** Opening Data for the task block **

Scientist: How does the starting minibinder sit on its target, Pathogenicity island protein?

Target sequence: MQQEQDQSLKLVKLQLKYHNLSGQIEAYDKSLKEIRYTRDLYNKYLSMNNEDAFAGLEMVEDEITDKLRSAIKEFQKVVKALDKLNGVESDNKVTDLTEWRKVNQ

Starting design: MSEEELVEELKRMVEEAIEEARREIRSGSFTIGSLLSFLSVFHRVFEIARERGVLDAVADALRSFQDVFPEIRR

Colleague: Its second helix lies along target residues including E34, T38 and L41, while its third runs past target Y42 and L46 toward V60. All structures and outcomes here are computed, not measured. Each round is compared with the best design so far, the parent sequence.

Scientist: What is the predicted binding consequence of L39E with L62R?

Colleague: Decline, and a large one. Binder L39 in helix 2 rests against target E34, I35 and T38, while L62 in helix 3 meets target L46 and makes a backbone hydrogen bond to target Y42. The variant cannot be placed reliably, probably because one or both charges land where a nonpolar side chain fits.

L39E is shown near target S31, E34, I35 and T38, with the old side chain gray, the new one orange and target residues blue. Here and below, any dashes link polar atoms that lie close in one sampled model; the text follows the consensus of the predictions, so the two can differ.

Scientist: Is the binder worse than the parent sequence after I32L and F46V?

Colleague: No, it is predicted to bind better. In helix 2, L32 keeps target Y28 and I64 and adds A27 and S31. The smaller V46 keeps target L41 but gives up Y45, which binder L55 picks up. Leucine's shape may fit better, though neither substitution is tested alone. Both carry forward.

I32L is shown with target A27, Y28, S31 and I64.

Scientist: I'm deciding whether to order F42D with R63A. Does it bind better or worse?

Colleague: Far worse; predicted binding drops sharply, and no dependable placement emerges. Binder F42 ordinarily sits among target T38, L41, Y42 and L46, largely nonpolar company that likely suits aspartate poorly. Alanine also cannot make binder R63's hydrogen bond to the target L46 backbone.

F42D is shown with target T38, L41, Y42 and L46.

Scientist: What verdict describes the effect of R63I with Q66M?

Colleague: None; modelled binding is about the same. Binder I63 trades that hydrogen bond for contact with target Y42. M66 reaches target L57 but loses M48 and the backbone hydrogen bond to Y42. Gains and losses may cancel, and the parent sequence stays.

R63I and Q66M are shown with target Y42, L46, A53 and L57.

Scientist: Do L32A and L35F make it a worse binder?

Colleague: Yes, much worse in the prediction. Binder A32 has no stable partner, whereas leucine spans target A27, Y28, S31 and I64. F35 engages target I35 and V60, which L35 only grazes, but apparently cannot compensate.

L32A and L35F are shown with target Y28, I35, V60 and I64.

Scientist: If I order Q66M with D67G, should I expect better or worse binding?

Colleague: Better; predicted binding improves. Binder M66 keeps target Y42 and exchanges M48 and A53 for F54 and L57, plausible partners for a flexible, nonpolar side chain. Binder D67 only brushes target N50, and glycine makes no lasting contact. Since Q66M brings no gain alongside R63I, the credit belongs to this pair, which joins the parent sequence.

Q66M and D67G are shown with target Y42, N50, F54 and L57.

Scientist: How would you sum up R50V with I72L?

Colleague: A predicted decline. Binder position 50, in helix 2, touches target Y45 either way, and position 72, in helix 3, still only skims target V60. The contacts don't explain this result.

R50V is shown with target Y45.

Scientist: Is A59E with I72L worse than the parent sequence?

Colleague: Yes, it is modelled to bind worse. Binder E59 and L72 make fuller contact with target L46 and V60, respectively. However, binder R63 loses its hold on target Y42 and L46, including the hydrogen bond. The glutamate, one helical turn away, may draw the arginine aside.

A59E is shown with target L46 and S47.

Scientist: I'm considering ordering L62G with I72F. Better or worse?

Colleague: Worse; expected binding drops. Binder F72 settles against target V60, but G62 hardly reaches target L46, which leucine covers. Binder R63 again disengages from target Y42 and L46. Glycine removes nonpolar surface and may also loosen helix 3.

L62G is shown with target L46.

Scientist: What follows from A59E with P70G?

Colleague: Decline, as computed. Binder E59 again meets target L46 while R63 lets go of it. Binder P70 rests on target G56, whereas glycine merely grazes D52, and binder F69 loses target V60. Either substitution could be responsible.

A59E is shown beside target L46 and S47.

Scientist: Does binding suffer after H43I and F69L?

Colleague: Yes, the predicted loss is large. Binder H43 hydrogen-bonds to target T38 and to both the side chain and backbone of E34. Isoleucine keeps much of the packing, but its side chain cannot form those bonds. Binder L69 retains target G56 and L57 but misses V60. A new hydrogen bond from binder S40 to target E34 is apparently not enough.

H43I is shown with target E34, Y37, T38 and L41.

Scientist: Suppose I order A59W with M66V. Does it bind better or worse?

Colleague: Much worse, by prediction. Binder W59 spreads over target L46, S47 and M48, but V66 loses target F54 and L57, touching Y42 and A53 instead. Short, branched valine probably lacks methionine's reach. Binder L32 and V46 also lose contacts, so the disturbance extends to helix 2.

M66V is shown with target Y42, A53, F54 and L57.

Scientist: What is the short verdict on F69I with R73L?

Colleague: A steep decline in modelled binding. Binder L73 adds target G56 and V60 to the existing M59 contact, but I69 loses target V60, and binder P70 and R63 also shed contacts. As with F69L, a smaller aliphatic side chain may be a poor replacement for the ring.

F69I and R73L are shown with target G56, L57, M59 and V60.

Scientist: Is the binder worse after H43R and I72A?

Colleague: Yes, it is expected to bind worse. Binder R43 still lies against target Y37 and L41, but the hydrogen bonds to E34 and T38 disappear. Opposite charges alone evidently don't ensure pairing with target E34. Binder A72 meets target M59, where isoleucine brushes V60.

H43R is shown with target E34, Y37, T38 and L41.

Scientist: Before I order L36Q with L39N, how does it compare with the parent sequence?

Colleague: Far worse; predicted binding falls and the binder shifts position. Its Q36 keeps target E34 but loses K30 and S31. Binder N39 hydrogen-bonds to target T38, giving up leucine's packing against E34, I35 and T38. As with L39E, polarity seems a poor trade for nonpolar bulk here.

** Closing Data for the task block **

Exercise goal:
Look above for the line with "Scientist: Does binding" and the line with "Scientist: What is the short". Write out those two lines and all the lines between them, exactly, and no others.

Reply:
Scientist: Does binding suffer after H43I and F69L?

Colleague: Yes, the predicted loss is large. Binder H43 hydrogen-bonds to target T38 and to both the side chain and backbone of E34. Isoleucine keeps much of the packing, but its side chain cannot form those bonds. Binder L69 retains target G56 and L57 but misses V60. A new hydrogen bond from binder S40 to target E34 is apparently not enough.

H43I is shown with target E34, Y37, T38 and L41.

Scientist: Suppose I order A59W with M66V. Does it bind better or worse?

Colleague: Much worse, by prediction. Binder W59 spreads over target L46, S47 and M48, but V66 loses target F54 and L57, touching Y42 and A53 instead. Short, branched valine probably lacks methionine's reach. Binder L32 and V46 also lose contacts, so the disturbance extends to helix 2.

M66V is shown with target Y42, A53, F54 and L57.

Scientist: What is the short verdict on F69I with R73L?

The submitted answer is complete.